Data to process:
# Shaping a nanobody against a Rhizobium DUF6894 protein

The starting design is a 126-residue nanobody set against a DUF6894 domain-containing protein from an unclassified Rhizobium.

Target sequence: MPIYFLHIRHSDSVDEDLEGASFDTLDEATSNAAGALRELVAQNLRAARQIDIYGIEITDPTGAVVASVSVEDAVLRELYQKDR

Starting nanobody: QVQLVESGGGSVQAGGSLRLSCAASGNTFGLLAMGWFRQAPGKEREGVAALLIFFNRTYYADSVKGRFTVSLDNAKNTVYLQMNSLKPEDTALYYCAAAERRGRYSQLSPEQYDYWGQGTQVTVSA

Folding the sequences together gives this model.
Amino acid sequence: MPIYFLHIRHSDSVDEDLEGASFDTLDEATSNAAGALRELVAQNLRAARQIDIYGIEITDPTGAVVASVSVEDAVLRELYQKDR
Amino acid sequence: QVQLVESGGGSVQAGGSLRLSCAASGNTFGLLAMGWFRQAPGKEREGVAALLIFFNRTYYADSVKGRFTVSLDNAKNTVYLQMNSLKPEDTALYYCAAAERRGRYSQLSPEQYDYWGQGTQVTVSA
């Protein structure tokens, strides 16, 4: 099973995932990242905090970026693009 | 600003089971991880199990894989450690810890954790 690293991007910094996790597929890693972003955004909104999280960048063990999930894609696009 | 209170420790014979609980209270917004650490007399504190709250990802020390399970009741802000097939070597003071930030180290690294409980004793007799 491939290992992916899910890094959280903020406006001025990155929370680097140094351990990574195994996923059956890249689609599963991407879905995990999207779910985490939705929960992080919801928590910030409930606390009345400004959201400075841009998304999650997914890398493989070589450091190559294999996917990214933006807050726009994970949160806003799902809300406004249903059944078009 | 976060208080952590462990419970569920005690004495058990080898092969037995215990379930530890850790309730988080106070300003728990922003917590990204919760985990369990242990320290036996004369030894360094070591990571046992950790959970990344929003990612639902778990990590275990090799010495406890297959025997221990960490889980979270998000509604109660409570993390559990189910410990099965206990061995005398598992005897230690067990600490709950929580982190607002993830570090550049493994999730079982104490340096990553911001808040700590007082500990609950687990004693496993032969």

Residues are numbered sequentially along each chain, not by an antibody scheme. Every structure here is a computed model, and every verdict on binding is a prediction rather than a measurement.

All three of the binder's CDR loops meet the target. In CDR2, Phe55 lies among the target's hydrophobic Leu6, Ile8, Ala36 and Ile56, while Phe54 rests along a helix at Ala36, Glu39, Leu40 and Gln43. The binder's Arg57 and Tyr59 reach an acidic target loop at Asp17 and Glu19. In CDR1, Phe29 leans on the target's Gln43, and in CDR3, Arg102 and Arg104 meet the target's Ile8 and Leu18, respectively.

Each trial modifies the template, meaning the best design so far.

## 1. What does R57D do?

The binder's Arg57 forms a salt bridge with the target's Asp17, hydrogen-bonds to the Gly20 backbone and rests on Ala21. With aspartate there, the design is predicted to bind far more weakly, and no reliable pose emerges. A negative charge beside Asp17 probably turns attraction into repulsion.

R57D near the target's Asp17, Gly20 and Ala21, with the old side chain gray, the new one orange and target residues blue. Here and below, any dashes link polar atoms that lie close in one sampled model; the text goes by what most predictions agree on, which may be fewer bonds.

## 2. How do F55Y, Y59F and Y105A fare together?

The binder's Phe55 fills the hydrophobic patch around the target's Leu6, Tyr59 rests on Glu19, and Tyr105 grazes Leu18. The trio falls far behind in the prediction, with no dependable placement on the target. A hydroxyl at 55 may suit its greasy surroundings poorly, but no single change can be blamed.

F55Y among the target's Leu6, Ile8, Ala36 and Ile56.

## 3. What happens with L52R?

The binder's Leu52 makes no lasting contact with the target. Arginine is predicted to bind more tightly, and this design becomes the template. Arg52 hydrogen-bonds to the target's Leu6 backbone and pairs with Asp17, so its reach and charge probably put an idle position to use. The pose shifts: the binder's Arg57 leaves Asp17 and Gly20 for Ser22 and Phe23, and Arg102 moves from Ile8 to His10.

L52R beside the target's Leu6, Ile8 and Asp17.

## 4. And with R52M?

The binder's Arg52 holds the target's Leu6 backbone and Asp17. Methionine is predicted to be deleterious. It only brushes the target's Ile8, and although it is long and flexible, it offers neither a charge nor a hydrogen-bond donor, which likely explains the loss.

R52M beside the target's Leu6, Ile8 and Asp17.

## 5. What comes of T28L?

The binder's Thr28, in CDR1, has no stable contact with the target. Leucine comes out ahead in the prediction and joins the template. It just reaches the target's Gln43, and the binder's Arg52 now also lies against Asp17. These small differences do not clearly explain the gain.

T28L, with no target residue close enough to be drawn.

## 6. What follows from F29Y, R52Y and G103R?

The problem: Copy all lines above where "MPIYFLHIRHSDSVDEDLEGASFDTLDEATSNAAGALRELVAQNLRAARQIDIYGIEITDPTGAVVASVSVEDAVLRELYQKDR" is present.

The answer:
Target sequence: MPIYFLHIRHSDSVDEDLEGASFDTLDEATSNAAGALRELVAQNLRAARQIDIYGIEITDPTGAVVASVSVEDAVLRELYQKDR
Amino acid sequence: MPIYFLHIRHSDSVDEDLEGASFDTLDEATSNAAGALRELVAQNLRAARQIDIYGIEITDPTGAVVASVSVEDAVLRELYQKDR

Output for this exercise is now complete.